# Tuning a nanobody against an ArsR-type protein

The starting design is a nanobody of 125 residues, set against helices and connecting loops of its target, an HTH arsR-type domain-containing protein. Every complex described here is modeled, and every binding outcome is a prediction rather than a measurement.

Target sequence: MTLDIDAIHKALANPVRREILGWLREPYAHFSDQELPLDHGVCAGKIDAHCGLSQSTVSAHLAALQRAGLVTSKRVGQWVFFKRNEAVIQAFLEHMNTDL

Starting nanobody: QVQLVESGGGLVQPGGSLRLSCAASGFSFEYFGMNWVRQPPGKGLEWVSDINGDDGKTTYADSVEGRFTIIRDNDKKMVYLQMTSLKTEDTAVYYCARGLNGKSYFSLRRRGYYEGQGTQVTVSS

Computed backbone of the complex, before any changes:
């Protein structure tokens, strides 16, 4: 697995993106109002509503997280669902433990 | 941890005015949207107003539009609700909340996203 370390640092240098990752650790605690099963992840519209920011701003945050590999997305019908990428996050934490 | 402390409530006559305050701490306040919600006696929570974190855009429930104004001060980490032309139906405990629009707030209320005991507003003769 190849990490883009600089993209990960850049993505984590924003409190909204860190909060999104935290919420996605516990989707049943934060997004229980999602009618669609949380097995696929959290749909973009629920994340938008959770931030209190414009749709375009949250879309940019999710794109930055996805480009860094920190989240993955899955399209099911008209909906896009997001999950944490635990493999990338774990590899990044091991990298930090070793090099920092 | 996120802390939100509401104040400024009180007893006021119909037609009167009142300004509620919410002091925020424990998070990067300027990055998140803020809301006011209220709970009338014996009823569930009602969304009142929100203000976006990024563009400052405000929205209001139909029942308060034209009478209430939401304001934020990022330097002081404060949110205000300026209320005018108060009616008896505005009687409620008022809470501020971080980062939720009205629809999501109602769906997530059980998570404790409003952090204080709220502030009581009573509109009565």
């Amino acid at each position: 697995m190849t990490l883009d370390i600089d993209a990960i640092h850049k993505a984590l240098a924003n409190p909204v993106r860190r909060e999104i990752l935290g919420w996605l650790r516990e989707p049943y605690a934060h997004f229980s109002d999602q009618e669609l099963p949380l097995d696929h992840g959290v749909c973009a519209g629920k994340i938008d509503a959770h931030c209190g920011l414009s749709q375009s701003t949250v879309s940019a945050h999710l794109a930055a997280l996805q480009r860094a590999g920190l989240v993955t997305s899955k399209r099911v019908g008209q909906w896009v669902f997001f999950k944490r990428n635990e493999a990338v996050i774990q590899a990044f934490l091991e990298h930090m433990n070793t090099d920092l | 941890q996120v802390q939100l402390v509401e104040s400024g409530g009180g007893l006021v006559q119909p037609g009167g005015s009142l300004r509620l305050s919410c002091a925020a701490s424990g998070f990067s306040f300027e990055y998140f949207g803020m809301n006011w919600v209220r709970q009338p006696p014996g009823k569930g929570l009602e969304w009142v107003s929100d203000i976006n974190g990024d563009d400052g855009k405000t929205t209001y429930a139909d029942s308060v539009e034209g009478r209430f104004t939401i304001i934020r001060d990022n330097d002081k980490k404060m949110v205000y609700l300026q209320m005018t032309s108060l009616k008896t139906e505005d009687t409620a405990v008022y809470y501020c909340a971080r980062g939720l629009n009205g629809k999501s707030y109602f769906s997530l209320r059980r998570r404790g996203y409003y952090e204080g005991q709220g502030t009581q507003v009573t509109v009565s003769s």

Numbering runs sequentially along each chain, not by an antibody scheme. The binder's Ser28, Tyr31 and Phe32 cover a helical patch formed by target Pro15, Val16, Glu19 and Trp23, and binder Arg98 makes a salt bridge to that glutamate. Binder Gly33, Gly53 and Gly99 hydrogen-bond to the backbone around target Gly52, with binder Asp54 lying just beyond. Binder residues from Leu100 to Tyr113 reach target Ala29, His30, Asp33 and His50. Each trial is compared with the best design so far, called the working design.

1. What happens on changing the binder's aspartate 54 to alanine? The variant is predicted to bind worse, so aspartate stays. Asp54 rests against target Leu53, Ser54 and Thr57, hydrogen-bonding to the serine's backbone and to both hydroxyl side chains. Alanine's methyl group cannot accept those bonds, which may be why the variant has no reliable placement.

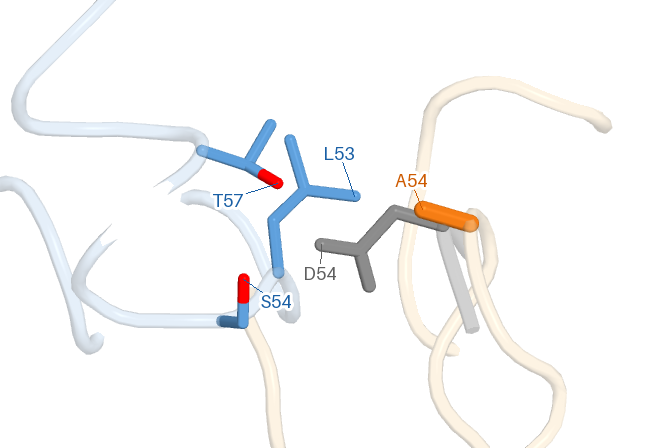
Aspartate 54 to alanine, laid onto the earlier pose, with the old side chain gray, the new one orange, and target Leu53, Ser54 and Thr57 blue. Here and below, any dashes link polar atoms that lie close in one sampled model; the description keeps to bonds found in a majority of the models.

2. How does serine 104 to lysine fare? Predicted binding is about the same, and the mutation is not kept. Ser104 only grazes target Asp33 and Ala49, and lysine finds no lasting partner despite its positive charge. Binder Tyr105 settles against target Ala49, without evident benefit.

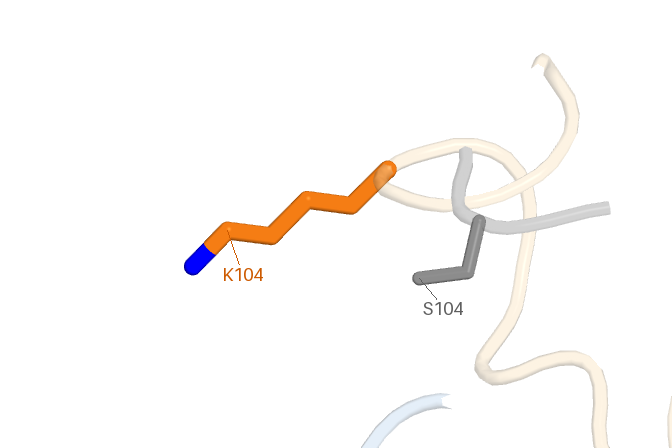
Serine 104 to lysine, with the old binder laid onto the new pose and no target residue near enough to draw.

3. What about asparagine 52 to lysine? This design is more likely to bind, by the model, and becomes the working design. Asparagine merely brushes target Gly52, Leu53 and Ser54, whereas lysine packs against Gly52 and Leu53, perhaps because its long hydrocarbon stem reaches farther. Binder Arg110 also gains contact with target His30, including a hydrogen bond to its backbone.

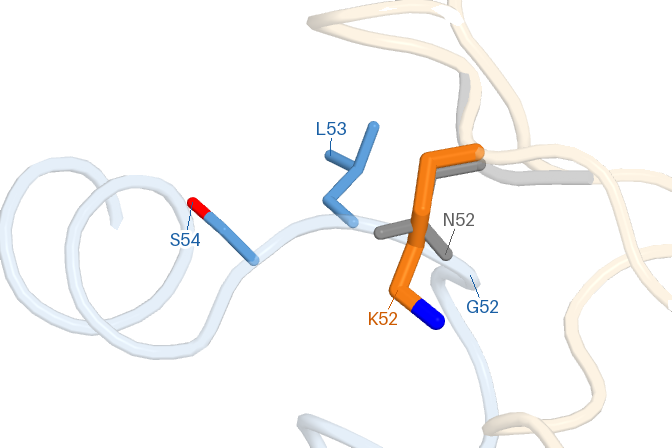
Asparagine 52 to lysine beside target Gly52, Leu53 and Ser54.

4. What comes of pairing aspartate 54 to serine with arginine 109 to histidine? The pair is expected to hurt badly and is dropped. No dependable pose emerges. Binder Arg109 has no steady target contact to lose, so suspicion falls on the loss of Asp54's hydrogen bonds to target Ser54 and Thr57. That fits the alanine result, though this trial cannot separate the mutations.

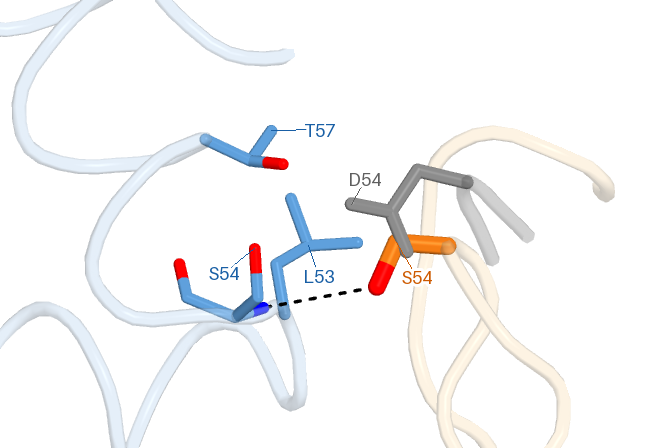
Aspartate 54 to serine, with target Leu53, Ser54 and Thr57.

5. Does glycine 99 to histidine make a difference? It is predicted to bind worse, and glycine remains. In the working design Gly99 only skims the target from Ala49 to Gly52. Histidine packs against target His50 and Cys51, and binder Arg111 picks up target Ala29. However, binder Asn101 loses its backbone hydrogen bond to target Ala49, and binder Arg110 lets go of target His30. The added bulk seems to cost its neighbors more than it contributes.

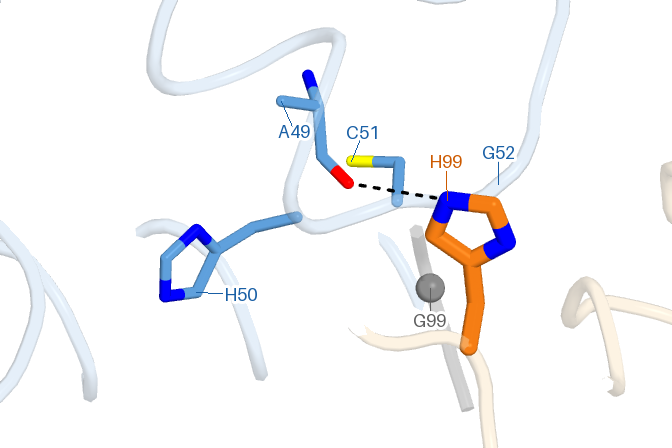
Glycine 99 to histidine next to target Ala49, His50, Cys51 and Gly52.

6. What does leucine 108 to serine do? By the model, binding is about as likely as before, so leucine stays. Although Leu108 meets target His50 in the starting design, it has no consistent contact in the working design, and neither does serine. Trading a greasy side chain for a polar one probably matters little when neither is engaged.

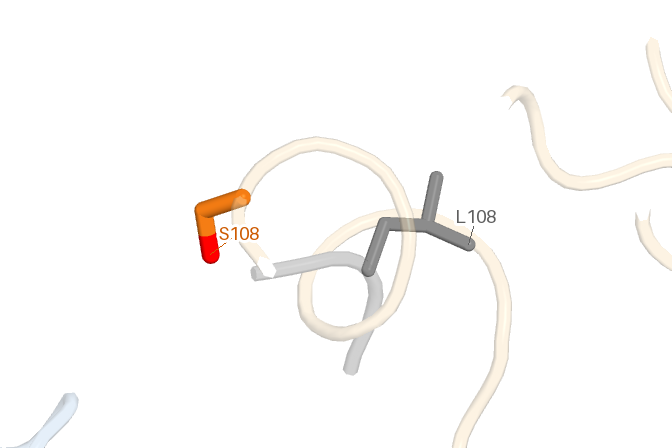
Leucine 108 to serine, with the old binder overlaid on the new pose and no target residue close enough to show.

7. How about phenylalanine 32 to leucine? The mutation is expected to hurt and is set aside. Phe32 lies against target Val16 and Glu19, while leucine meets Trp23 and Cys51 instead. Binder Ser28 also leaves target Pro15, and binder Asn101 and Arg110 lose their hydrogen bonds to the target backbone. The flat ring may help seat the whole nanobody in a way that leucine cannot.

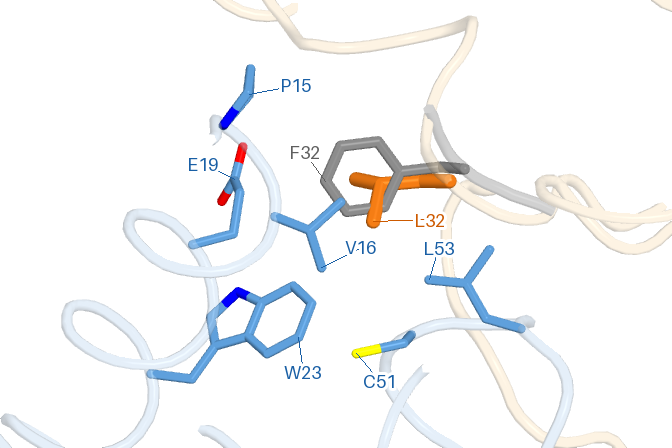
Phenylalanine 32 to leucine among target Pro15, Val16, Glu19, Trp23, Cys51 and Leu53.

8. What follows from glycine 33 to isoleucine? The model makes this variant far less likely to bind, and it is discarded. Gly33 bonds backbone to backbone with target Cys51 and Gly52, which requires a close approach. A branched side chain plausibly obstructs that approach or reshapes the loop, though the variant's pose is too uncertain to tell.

## Work item
Copy all lines above where "polar" is present.

## Answer section
Aspartate 54 to alanine, laid onto the earlier pose, with the old side chain gray, the new one orange, and target Leu53, Ser54 and Thr57 blue. Here and below, any dashes link polar atoms that lie close in one sampled model; the description keeps to bonds found in a majority of the models.
6. What does leucine 108 to serine do? By the model, binding is about as likely as before, so leucine stays. Although Leu108 meets target His50 in the starting design, it has no consistent contact in the working design, and neither does serine. Trading a greasy side chain for a polar one probably matters little when neither is engaged.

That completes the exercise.